In order to reach the factory, which was located on a remote mountain, in the middle of the Norwegian winter, they parachuted in the military. Then they used skis to move faster through the snow. The factory was surrounded by a ravine and the only access to the facility was via a bridge, which was heavily patrolled by the Nazis. To escape the Germans, the Norwegians descended to the bottom of the gorge, crossed the frozen river and climbed the slope over 200 meters.

In a 2018 article published in the online magazine The Conversation, Timothy J. Jorgensen says that the actions of the Norwegian military delayed Germany’s nuclear program by months and gave the United States an important advantage in the race to develop the first nuclear bomb. If the Germans had managed to create nuclear weapons, the outcome of the war could have been very different.

Adolf Hitler was more interested in developing a longrange ballistic missile than the atomic bomb during World War II. Photo: Associated Press

Joachim Ronneberg, the leader of the group that planted explosives at the German factory, said years later in an interview looking back on the incident: “A lot was just luck and opportunity.” There was no plan. We just hoped for the best.” However, he continued, if the mission had failed, London “would have ended up like Hiroshima”.
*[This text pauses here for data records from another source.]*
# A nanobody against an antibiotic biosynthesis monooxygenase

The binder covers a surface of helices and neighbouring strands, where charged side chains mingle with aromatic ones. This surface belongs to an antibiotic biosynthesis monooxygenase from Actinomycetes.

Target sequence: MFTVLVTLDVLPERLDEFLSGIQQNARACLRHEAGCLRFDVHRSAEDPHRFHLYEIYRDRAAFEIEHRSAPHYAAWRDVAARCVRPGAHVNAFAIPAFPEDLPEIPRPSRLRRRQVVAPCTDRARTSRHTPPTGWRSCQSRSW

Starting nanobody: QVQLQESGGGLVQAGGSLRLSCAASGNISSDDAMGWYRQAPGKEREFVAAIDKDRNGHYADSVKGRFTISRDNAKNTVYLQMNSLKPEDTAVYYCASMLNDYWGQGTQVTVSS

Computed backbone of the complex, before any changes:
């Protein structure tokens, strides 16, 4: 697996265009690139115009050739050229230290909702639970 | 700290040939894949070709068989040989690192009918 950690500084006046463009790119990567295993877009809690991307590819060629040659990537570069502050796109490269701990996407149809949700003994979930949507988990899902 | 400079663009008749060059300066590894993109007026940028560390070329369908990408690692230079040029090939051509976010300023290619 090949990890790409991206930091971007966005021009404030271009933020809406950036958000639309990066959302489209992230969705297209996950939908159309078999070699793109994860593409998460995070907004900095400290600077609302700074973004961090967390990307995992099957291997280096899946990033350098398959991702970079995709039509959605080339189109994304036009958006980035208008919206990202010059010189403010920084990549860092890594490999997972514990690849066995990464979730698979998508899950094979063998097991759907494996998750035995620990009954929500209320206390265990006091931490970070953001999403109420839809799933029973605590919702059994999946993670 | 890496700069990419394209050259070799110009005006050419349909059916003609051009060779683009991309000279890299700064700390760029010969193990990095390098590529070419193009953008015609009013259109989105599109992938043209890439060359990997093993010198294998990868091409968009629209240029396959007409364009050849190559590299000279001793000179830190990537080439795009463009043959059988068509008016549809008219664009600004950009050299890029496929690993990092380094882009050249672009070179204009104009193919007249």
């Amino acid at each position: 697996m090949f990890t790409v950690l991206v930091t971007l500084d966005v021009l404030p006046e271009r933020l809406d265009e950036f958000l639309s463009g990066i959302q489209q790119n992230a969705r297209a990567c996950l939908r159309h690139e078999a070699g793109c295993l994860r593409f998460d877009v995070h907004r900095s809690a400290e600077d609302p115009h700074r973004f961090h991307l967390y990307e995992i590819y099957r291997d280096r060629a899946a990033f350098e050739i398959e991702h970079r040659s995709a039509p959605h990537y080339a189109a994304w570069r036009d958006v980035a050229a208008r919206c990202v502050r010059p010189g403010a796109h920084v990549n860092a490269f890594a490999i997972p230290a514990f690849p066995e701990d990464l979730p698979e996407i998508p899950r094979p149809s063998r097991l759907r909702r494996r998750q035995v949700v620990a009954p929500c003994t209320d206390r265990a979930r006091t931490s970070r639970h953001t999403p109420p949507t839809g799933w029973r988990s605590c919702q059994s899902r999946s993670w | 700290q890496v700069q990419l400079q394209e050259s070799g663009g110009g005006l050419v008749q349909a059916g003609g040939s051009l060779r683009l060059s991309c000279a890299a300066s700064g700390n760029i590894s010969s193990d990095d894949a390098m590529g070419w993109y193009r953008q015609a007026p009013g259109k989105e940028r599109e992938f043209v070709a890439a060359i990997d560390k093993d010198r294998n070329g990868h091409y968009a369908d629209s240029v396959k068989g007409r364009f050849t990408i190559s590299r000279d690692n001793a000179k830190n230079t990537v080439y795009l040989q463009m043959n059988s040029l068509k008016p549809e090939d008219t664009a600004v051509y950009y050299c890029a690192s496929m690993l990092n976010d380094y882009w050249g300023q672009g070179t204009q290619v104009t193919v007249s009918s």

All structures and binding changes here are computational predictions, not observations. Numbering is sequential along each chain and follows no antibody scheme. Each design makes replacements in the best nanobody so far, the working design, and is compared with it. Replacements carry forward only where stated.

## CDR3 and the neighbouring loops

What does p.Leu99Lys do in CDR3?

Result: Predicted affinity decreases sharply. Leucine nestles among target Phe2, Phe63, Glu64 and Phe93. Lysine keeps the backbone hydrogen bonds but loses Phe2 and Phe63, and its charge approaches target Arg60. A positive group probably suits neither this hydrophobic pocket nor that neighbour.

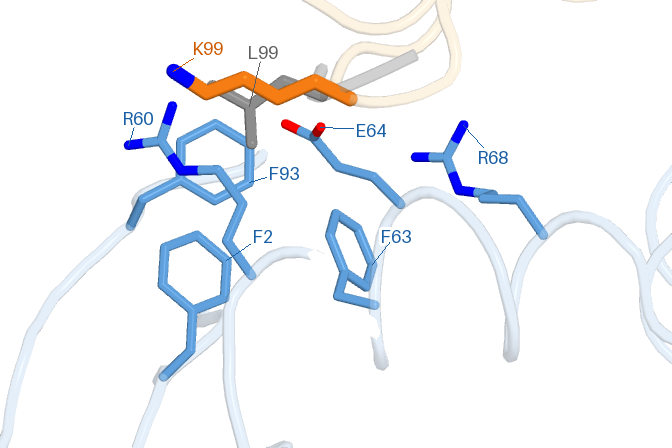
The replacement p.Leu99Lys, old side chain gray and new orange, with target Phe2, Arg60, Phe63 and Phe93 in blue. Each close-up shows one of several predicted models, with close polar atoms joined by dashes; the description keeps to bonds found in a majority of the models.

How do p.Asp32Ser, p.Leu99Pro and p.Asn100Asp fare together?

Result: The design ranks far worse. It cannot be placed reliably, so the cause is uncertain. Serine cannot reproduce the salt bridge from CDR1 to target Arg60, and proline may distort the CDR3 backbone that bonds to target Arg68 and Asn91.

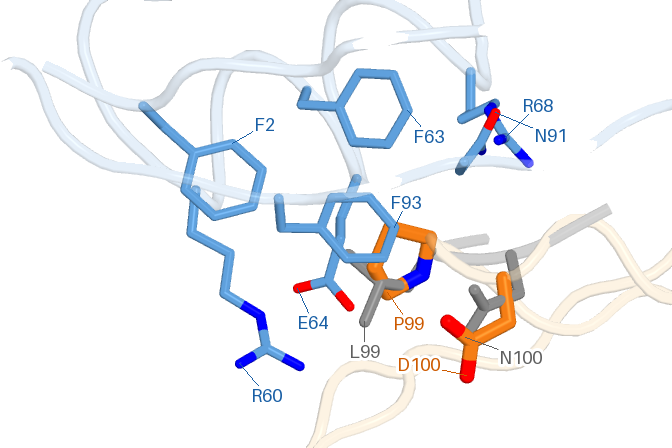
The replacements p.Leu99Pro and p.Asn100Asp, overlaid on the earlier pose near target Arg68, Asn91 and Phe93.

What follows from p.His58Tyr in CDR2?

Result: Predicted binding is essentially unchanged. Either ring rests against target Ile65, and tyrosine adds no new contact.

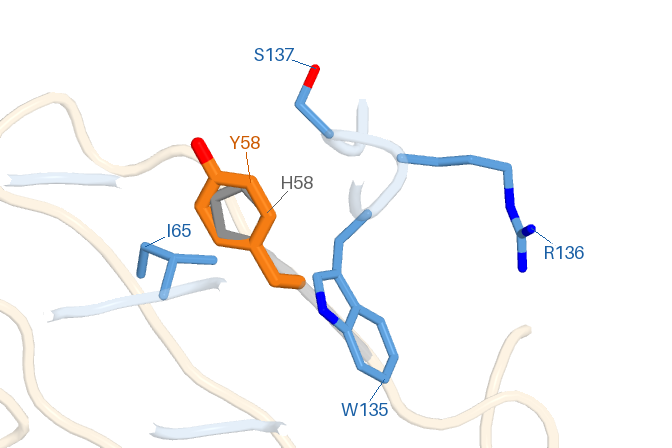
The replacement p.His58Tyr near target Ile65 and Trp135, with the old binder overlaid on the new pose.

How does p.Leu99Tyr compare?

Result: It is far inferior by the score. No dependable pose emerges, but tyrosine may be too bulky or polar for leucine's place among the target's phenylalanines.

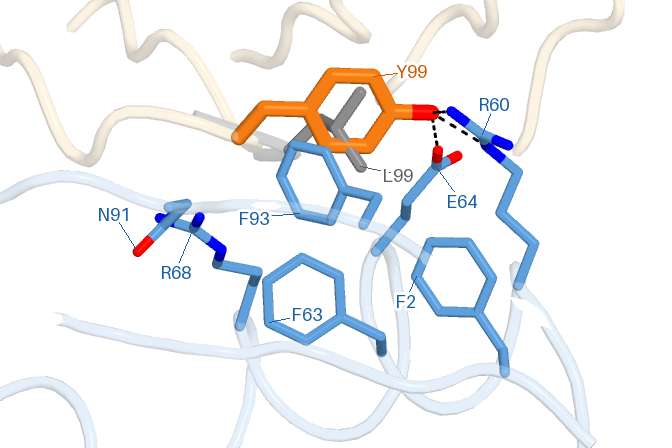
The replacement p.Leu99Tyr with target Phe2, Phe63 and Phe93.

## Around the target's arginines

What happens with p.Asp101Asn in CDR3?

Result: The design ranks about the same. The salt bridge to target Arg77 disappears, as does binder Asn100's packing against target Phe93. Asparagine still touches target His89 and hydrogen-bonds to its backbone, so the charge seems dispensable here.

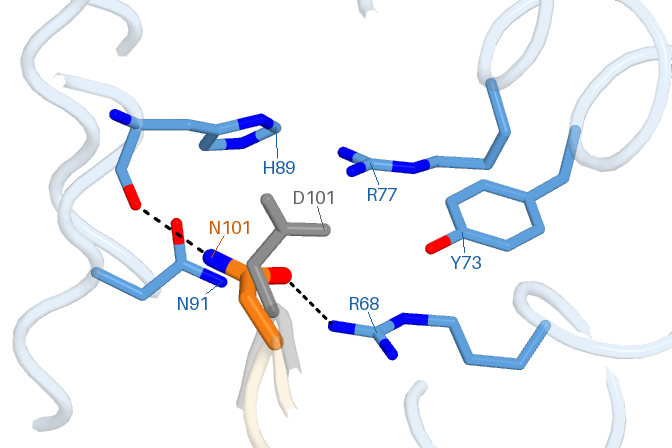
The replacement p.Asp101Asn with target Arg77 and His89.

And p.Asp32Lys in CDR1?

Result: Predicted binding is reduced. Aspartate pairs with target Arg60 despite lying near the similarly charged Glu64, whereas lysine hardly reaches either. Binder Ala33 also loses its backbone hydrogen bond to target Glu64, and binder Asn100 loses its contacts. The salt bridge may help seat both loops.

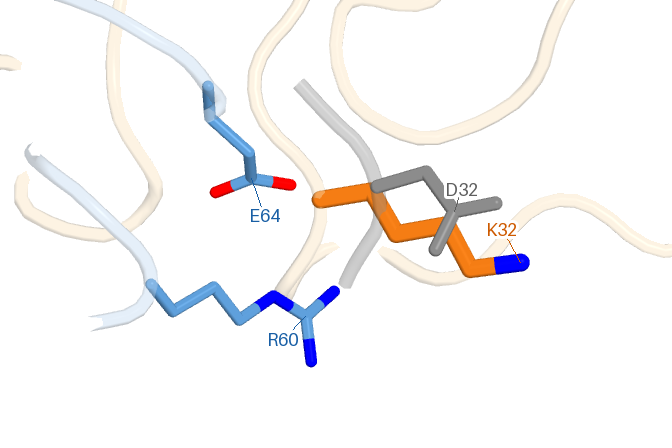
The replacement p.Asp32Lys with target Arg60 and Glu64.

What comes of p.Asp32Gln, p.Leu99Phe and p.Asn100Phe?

Although Operation Gunnerside was by far the most cinematic, experts agree that it was not solely responsible for the Germans’ crucial delay in making the atomic bomb. The mass exodus of scientists early in the war, the lack of suitable laboratories and investments, and the weak numbers of German scientists themselves would also have contributed to the failure of the Nazis, who even took the lead in the race for nuclear weapons, but later they lagged behind.

After Nazi Germany invaded Poland in 1939, physicists Albert Einstein, Leo Szilard, and Eugene Wigner warned the US government of the danger to humanity if the Nazis were the first to develop an atomic bomb.

The warning was pivotal in the US government’s decision to launch the Manhattan Project, an initiative jointly developed with Canada and the United Kingdom, in 1942. Theoretical physicist Robert Oppenheimer was commissioned to found and direct the Los Alamos National Laboratory in New Mexico, where the first atomic bomb was successfully tested in 1945. The story is told in the film Oppenheimerby Christopher Nolan, which premieres in Brazil this Thursday 20th.

Benny Safdie as Edward Teller, left, and Cillian Murphy as J. Robert Oppenheimer in a scene from the film Oppenheimer. Photo Credit: Melinda Sue Gordon/Universal Pictures via AP

Before the war began, the world’s leading theoretical physicists were German. However, with the rise of National Socialism in Germany and also of fascism in Italy, many of them decided to emigrate, including Nobel Prize winners Albert Einstein, Niels Bohr and Enrico Fermi. Many eventually went to the United States and worked on the Manhattan Project.

Even the financial support was not up to the challenge. According to historians, Adolf Hitler was more interested in developing the V2, a longrange ballistic missile. Germany would have invested around one million US dollars in the development of the atomic bomb, while the US would have spent more than two billion US dollars.

German research was carried out in ordinary university laboratories, without the need to set up a special laboratory or factory. The Manhattan project involved no less than 250,000 people working on the most diverse fronts, while the German project would have involved about a hundred people.

Finally, a story almost as cinematic as the Norwegian military’s operation in the middle of the snowcapped mountains is that the German scientists themselves would have sabotaged the project had they not agreed to it. The coordinator of the German nuclear project himself, the physicist Werner Heisenberg, himself a Nobel laureate, even claimed several times that scientists were morally opposed to the atomic bomb.

“The relationship between the scientists and the German state was such that we were not 100 percent intent on building it (the atomic bomb), but on the other hand we did not have the trust of the state,” explained Heisenberg shortly after the end of the war. “Even if we had wanted to, it would not have been easy to carry out the project.”